§ **ACTIVITY**: In the entries below, find the line containing "The starting antibody" and the line containing "Predicted starting complex, target". Copy those two lines and everything between them exactly, and only that.

§ **SOURCE MATERIAL**:
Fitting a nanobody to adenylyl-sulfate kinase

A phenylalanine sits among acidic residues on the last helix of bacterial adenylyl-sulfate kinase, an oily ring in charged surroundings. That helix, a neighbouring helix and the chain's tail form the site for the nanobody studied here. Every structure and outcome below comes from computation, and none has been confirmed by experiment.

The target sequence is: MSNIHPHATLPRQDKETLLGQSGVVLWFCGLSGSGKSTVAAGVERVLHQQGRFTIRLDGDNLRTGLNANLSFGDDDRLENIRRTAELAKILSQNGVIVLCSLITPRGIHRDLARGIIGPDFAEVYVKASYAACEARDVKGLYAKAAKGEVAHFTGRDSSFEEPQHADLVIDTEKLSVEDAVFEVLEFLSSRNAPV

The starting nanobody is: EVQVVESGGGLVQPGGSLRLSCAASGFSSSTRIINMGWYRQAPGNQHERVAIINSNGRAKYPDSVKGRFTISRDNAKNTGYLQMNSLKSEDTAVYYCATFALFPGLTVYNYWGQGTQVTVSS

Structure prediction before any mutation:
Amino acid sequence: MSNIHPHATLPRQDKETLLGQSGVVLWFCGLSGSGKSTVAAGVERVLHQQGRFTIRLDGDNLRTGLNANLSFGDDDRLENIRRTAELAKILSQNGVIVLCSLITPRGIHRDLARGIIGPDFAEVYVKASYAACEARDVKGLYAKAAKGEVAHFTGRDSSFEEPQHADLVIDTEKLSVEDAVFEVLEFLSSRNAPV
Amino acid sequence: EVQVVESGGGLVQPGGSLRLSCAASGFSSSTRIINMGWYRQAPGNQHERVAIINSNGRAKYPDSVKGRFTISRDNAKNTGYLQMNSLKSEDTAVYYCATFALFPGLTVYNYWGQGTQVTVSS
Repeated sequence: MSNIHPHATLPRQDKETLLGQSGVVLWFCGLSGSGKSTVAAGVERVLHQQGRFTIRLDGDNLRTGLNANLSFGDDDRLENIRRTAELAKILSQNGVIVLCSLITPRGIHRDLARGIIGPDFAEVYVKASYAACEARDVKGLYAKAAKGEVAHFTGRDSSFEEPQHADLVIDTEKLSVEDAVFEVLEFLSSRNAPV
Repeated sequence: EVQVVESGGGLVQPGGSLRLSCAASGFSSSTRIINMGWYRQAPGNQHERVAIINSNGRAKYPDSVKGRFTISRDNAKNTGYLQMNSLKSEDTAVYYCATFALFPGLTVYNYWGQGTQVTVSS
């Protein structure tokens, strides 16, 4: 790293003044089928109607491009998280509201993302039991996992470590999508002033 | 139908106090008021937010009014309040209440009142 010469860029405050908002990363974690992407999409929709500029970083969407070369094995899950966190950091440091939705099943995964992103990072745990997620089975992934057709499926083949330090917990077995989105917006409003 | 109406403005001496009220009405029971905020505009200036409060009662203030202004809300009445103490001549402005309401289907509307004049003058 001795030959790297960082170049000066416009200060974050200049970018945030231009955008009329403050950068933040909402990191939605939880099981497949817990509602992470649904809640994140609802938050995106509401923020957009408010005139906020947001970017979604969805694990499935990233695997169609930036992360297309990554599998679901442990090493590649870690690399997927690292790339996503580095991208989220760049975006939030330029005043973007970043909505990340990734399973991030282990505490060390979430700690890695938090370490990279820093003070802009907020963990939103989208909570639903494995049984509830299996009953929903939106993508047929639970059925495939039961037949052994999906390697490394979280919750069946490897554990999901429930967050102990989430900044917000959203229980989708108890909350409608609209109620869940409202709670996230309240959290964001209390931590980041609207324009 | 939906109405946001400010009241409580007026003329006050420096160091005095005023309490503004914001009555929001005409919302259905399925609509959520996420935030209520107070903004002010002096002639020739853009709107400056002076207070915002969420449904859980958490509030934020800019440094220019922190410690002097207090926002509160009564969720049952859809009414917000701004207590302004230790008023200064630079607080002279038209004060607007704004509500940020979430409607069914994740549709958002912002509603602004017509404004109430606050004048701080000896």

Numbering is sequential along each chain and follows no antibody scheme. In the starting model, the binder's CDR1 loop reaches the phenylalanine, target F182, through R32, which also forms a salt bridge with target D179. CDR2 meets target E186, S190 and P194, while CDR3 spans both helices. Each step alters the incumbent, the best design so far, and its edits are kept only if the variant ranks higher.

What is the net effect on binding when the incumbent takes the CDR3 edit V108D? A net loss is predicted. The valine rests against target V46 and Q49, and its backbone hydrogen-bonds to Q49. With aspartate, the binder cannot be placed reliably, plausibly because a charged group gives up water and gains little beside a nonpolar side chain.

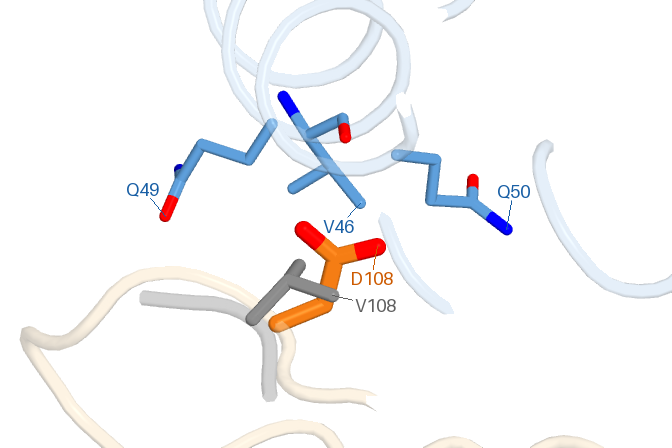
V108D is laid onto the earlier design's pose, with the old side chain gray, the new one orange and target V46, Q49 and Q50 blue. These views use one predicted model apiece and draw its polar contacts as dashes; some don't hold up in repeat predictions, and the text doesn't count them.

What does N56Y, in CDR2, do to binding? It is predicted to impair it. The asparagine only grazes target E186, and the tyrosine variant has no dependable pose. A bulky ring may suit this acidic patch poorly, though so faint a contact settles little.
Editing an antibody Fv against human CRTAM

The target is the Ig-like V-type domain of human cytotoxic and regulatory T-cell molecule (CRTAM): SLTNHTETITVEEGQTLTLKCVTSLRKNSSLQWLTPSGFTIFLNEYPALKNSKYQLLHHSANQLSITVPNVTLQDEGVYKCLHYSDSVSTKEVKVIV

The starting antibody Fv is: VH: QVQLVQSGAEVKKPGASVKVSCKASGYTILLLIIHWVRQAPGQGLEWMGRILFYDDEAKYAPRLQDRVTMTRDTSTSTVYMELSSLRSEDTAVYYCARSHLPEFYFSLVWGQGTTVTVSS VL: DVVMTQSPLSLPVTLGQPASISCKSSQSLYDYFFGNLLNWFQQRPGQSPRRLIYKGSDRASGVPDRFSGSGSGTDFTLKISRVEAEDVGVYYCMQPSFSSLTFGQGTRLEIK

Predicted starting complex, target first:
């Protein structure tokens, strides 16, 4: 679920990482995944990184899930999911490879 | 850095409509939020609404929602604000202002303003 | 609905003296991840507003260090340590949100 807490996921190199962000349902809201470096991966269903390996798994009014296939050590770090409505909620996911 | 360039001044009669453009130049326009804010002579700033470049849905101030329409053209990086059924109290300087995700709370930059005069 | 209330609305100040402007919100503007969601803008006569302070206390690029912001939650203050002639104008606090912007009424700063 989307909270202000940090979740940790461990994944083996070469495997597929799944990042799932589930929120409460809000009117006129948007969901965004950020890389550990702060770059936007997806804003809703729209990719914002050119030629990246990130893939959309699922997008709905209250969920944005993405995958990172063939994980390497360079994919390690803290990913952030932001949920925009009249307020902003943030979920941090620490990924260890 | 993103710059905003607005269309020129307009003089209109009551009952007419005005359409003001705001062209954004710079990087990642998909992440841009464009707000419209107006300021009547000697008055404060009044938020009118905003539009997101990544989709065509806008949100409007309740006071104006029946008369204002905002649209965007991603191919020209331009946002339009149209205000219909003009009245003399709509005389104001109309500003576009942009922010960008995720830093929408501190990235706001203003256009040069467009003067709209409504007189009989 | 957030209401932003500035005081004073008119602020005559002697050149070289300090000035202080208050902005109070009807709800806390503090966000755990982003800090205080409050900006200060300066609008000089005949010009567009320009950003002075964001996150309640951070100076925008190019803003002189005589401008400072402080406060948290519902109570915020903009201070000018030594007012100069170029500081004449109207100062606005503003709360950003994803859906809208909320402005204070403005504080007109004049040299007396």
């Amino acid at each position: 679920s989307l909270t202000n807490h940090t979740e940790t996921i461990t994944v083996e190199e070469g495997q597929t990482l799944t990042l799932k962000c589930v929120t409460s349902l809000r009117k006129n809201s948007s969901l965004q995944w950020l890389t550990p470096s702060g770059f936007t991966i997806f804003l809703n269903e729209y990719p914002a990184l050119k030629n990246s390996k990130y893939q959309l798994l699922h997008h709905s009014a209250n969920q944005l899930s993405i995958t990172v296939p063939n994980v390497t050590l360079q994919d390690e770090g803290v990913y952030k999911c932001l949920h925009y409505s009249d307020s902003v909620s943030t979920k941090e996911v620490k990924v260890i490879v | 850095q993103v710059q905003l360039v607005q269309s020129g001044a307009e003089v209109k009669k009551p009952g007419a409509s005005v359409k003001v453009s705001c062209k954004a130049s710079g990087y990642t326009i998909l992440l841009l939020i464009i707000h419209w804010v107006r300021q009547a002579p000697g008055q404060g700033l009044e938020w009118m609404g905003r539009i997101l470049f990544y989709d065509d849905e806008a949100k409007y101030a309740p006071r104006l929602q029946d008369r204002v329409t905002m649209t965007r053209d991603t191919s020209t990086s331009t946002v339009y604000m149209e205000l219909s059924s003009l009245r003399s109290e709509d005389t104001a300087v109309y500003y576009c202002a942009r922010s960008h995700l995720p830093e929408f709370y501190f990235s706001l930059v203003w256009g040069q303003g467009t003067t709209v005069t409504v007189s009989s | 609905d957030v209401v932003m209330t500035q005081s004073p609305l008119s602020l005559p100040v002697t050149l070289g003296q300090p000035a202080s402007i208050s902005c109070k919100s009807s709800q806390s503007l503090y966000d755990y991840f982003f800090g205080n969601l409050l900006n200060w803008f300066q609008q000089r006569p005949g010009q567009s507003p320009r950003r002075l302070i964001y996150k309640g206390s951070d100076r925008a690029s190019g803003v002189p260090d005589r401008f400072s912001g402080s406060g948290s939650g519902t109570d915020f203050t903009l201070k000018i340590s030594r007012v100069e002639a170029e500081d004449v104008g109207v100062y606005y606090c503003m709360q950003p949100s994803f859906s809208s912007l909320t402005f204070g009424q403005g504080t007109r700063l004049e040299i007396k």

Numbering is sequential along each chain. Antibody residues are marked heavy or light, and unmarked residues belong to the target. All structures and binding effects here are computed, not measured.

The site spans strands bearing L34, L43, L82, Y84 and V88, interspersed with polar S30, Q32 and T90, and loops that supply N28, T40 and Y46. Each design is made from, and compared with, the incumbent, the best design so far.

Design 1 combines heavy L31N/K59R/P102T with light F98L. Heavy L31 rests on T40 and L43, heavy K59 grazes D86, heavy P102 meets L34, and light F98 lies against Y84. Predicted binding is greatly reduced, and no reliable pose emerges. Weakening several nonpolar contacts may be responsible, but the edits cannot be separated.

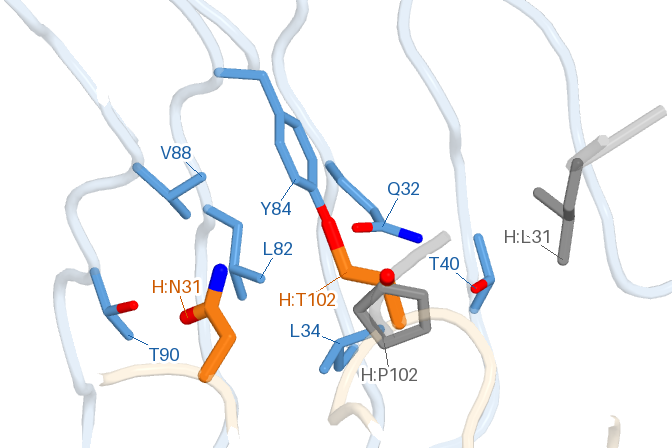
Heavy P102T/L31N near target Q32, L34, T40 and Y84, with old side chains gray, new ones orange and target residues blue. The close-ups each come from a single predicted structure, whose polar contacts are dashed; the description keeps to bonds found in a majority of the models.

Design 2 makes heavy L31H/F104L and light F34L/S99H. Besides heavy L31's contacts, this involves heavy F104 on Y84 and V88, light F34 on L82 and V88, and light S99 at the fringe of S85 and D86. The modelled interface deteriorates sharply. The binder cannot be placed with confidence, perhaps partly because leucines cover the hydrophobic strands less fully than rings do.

§ **WRITTEN RESPONSE**:
The starting antibody Fv is: VH: QVQLVQSGAEVKKPGASVKVSCKASGYTILLLIIHWVRQAPGQGLEWMGRILFYDDEAKYAPRLQDRVTMTRDTSTSTVYMELSSLRSEDTAVYYCARSHLPEFYFSLVWGQGTTVTVSS VL: DVVMTQSPLSLPVTLGQPASISCKSSQSLYDYFFGNLLNWFQQRPGQSPRRLIYKGSDRASGVPDRFSGSGSGTDFTLKISRVEAEDVGVYYCMQPSFSSLTFGQGTRLEIK

Predicted starting complex, target first:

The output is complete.